Shark attacks vary from unproved to provoked, the latter where a shark may react to being approached in the water [4]. Unprovoked attacks may be so-called ‘bump and bite’ or ‘hit and run’ [25] possibly related to territorial instincts [13]. In the case of ‘bump and bite’ attacks a shark may knock into a victim before attacking which may leave characteristic abrasions from the rough scales (denticles) of the shark’s skin, unless there has been protection from a wet suit [13]. ‘Hit and run’ attacks are the most common, accounting for 80% of episodes and occurring usually in shallow water. This may be due to a swimmer being mistaken for a seal. In a ‘sneak’ attack a shark may attack unexpectedly without warning [25].

In the reported case, stripping of soft tissues from the right lower extremity below the groin was in keeping with the usual mode of attack with an approach from beneath [13]. It has been noted that 97% of victims have limb injuries [26]. The sharply incised edges of the wound without any abrasions and a triangular wound to the skin were typical of such events [13, 22]. Of interest, the triangular defect of the distal femur also paralleled this type of biting injury. The areas of shaving of the cortical bone demonstrated fine striations resulting from an oblique bite with dragging of the marginal serrations of the teeth of the shark.
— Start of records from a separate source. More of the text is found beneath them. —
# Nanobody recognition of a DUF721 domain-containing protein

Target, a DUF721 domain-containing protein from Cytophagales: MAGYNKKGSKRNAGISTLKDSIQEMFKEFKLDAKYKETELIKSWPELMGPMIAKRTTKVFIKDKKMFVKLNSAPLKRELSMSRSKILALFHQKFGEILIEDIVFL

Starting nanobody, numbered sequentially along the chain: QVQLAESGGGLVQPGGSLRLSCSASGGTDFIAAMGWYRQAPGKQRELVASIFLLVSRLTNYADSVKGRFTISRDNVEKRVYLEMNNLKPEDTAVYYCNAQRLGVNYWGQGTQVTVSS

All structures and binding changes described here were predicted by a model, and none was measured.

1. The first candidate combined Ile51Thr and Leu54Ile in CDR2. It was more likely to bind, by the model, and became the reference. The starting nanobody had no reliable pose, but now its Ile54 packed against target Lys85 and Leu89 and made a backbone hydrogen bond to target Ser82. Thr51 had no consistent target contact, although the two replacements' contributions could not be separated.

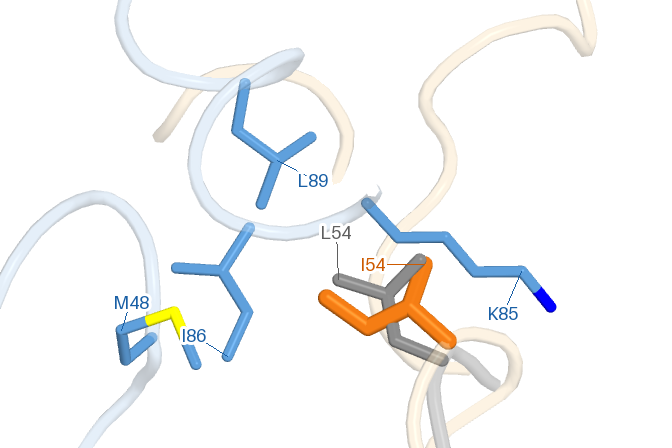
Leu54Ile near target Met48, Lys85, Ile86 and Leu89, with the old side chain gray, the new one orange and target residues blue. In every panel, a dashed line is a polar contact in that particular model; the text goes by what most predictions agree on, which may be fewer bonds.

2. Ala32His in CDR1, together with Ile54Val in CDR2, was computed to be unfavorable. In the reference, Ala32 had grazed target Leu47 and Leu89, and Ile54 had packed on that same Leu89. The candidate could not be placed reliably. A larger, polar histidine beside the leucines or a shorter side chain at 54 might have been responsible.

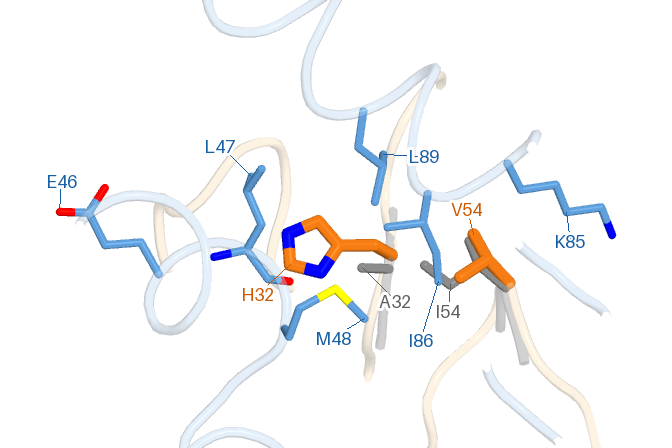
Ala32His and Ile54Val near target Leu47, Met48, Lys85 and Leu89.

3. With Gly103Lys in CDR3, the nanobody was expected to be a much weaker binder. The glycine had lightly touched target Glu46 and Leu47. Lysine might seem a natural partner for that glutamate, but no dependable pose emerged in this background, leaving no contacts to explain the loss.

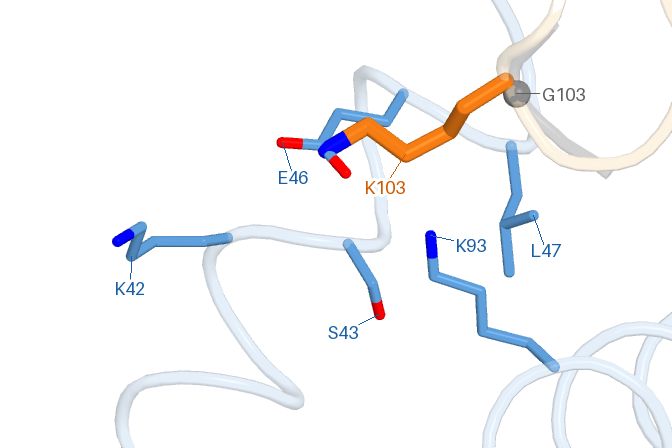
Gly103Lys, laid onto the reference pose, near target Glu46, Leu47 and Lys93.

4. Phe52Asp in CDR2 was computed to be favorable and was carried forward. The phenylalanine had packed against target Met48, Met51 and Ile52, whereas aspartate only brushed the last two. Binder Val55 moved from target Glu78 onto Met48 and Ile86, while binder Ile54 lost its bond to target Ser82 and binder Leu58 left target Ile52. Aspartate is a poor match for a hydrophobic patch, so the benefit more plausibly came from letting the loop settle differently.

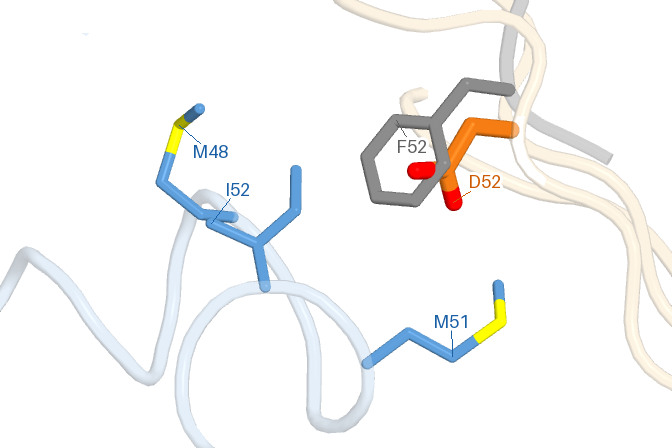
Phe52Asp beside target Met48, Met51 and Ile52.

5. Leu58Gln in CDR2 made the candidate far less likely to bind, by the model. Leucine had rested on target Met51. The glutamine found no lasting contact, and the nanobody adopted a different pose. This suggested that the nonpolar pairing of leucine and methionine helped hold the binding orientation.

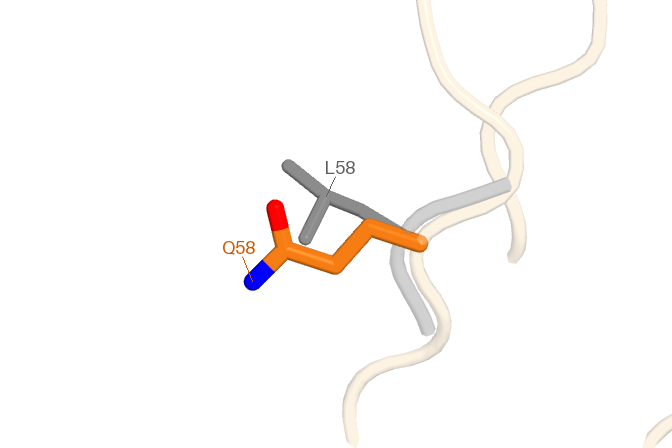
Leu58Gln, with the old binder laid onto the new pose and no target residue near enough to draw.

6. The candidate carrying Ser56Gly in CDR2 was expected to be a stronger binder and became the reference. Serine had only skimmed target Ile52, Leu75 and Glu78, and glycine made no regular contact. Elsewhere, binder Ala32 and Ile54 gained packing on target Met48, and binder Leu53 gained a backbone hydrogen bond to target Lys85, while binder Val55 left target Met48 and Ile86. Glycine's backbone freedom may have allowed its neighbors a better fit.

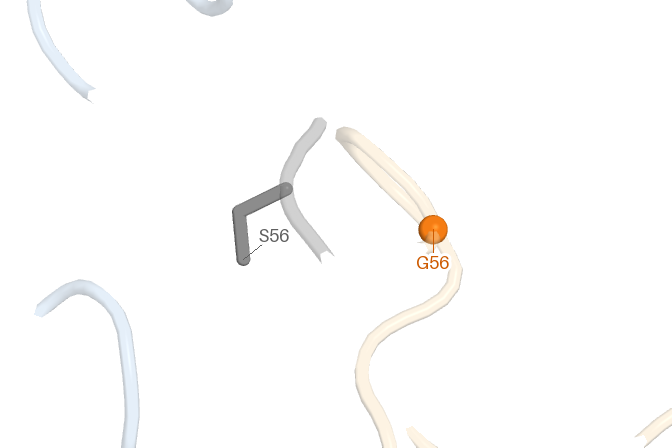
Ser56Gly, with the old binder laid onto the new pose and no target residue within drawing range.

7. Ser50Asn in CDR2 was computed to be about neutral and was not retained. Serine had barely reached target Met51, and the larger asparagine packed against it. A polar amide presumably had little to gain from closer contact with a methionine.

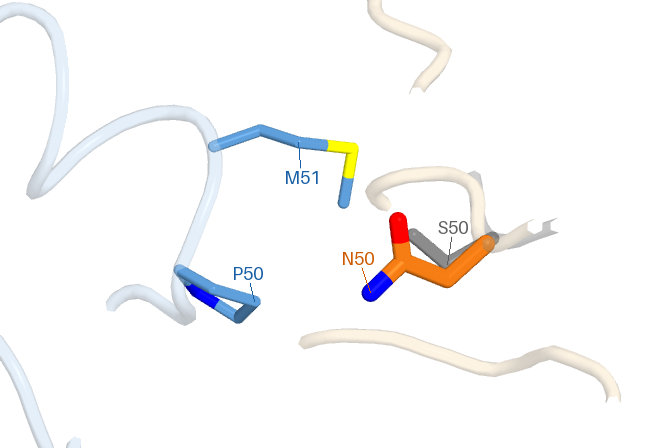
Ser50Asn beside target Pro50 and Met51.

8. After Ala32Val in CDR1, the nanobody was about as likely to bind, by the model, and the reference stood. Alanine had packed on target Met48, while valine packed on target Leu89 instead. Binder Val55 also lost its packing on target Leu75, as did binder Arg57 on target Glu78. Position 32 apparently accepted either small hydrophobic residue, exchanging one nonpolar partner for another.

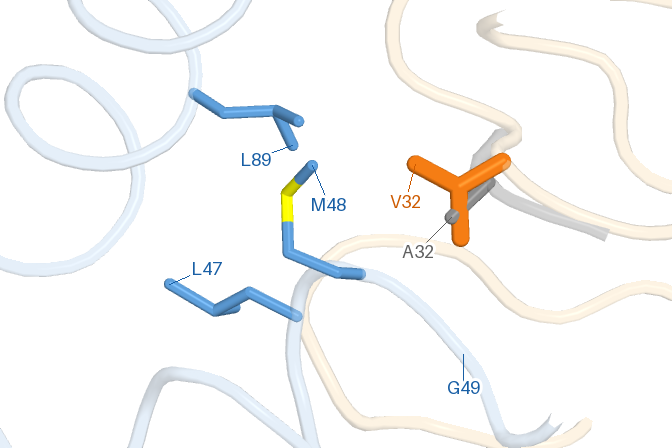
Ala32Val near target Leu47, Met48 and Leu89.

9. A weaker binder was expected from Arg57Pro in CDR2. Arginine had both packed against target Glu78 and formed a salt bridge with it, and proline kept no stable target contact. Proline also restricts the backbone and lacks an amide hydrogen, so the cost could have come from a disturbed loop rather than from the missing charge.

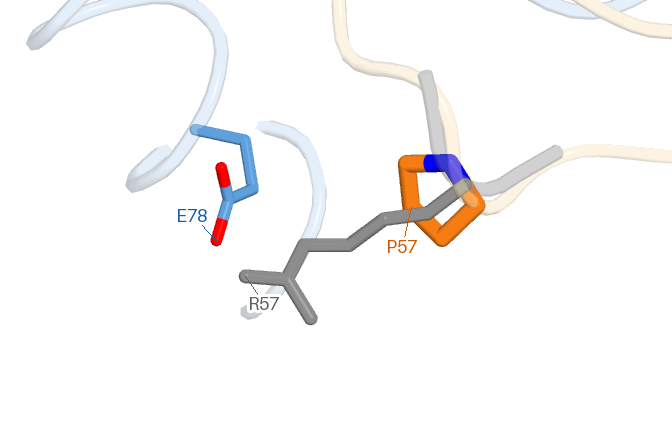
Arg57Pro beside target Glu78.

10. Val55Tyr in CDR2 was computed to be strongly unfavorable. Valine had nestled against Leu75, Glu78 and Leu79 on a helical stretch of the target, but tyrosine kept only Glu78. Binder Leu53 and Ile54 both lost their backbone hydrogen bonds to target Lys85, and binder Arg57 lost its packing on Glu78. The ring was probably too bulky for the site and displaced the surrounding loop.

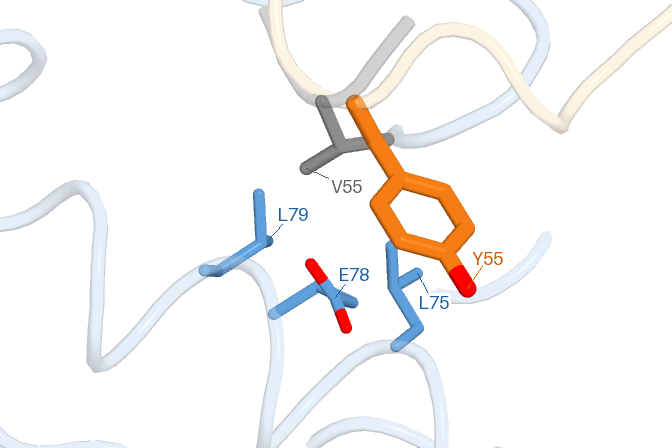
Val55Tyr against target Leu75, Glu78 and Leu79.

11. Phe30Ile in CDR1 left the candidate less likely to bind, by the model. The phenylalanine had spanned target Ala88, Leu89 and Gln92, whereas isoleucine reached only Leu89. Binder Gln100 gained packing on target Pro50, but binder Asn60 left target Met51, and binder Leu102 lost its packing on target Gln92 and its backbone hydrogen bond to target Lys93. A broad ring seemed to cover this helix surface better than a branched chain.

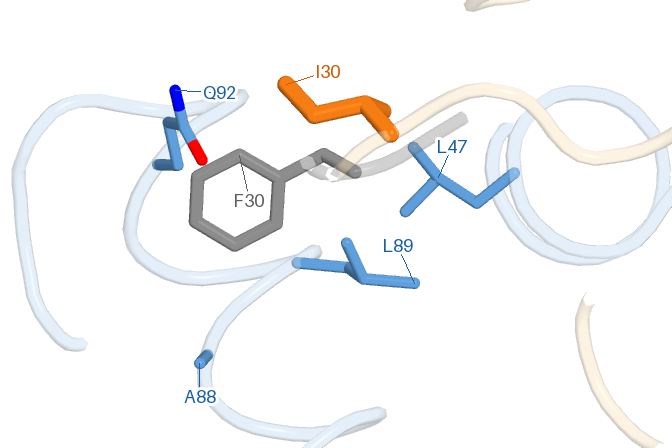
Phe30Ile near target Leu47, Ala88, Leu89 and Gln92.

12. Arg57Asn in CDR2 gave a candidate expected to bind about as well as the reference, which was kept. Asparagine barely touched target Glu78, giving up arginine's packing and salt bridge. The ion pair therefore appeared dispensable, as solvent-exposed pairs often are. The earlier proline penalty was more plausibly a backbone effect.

This enabled silicone castings to be made for permanent autopsy records. While serrations in bite marks may help to identify the species of shark involved, as in the current case, the type of serration is not unique to a particular animal and there are no predictable patterns in either their size or position; i.e. there can be no ‘teeth printing’ to identify a specific predator [16]. Although shark teeth are brittle and may chip or break off during an attack [22,23,24,25] no tooth fragments were identified in the reported case in bone or soft tissues, even with the application of a 3-dimensional volume rendering technique.

This case has demonstrated that high resolution post mortem CT scanning with 3-dimensional volume rendering visualisation in a case of fatal shark attack was able to clearly show the nature and number of the bony injuries. However, as the resolution was not high enough to demonstrate the fine parallel grooves from teeth serrations that were present at two sites, a formal pathological evaluation still complimented post mortem CT screening. While post mortem CT volume rendering technique did not identify fragments of teeth in the current cases it did provide a very useful technique to screen for such material particularly in residual traumatised soft tissues. Casting of bone lesions at autopsy may provide an additional record of a case.